Hello,
Breast pain is common. And it can be classified into three categories cyclic, noncyclical, and extramammary. Clinically it is more important to differentiate between extramammary and true breast pain then between cyclic and noncyclic pain. This is because the management of cyclic and noncyclic breast pain is similar, while extramammary pain may require a different treatment.
Cyclic breast pain is associated with hormonal fluctuations of the menstrual cycle, usually presenting in the week prior to the onset of menses. It is frequency both site and most severe in upper outer quadrant of the breast. Cyclical breast pain can also be associated with pharmacologic hormonal agent (e.g.,
oral contraceptive pills).
Noncyclical breast pain, the pain does not follow the usual menstrual pattern, maybe constant or intermittent, and is more likely to be one site and variable in its location in the breast. It is more likely to be related to the breast or chest wall.
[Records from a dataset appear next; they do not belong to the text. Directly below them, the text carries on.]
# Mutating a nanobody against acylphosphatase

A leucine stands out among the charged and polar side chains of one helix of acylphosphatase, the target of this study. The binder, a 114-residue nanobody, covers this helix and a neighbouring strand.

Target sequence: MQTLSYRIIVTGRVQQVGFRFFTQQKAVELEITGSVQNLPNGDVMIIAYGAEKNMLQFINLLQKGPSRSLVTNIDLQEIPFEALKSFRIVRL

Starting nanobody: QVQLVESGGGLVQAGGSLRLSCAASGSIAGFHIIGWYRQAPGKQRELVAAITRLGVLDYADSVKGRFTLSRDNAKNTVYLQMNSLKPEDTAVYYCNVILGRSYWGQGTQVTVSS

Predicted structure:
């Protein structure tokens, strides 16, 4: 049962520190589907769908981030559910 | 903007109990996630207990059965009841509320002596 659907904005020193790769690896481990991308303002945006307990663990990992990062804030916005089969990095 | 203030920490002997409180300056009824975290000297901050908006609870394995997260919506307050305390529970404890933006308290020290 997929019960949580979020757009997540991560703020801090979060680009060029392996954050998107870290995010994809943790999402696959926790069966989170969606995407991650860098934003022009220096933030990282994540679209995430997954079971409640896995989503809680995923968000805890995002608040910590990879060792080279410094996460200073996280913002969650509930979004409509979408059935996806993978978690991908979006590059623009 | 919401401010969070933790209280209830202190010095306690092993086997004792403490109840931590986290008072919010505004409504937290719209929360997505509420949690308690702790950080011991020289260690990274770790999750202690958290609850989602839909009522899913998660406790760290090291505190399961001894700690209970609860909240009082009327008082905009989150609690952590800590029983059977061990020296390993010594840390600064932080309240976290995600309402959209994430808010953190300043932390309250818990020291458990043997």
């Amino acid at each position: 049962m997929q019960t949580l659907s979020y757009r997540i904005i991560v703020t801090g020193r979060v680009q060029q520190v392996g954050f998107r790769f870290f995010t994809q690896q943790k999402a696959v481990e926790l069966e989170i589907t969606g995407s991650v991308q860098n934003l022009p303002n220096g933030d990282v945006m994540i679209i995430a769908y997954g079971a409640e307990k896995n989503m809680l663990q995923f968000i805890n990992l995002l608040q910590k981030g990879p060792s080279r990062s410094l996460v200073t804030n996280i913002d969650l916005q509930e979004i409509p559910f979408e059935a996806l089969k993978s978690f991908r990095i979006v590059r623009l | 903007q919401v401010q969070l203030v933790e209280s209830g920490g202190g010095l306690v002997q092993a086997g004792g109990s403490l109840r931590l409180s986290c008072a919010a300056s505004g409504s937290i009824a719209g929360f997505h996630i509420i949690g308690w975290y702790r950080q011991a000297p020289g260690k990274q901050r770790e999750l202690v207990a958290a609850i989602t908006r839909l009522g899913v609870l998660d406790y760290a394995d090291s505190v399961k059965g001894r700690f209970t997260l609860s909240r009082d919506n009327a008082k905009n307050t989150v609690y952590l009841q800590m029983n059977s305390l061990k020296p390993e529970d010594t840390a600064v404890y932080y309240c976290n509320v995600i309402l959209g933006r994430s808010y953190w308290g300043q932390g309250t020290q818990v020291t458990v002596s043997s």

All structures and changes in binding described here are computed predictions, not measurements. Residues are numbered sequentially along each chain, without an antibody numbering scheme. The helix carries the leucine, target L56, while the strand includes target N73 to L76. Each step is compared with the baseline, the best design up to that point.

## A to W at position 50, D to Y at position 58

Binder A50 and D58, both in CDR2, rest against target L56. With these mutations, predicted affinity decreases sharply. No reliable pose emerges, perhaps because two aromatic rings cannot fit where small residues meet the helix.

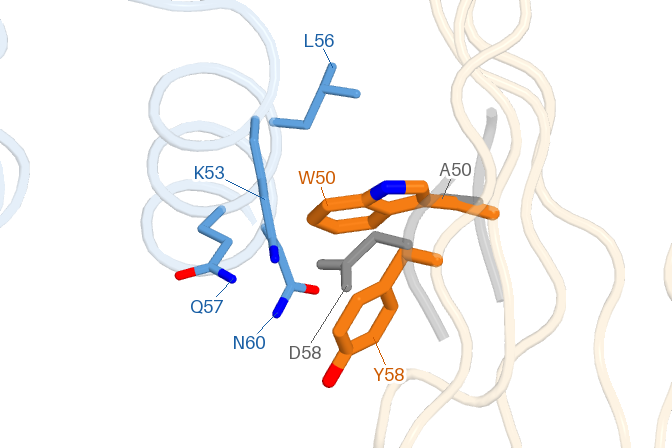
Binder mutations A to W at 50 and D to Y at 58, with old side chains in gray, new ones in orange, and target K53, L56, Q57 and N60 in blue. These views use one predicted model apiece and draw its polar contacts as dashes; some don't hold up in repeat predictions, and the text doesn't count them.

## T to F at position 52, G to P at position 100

Possible cause from large pendulous breast, high fat diet, smoking, and caffeine intake have been associated with breast pain,
hormone replacement therapy, breast cysts, distention of subareolar duct in the breast due to inflammation unrelated to infection caused by penetration of the duct wall by lipid material, mastitis or
breast abscess (red, warm, tender, swollen),
inflammatory breast cancer (pain, firm, tender, enlarge breast) and others.
Extramammary pain you may experience
referred pain from sources other than the breast. Because there are the nerves branches to the breast. It is can be from musculoskeletal sources such as the chest wall, spinal or paraspinal disorders, trauma, or scaring form biopsy. It may also be related to a medical problem such as biliary, pulmonary, esophageal, or
heart disease.
For most women who present with breast pain, a thorough history and physical examination must be performed, and clinical judgement must be used in deciding upon any diagnostic imaging studies. But if no abnormality on physical examination or imaging studies, the risk for breast cancer is low at approximately 0.5 per cent. Such patients can be treated supportively. If there is a positive finding on imaging studies require appropriate follow up (e.g., biopsy).
If your symptom persists you should go to see your doctor for further evaluation.
Hope I have answered your query. Let me know if I can assist you further.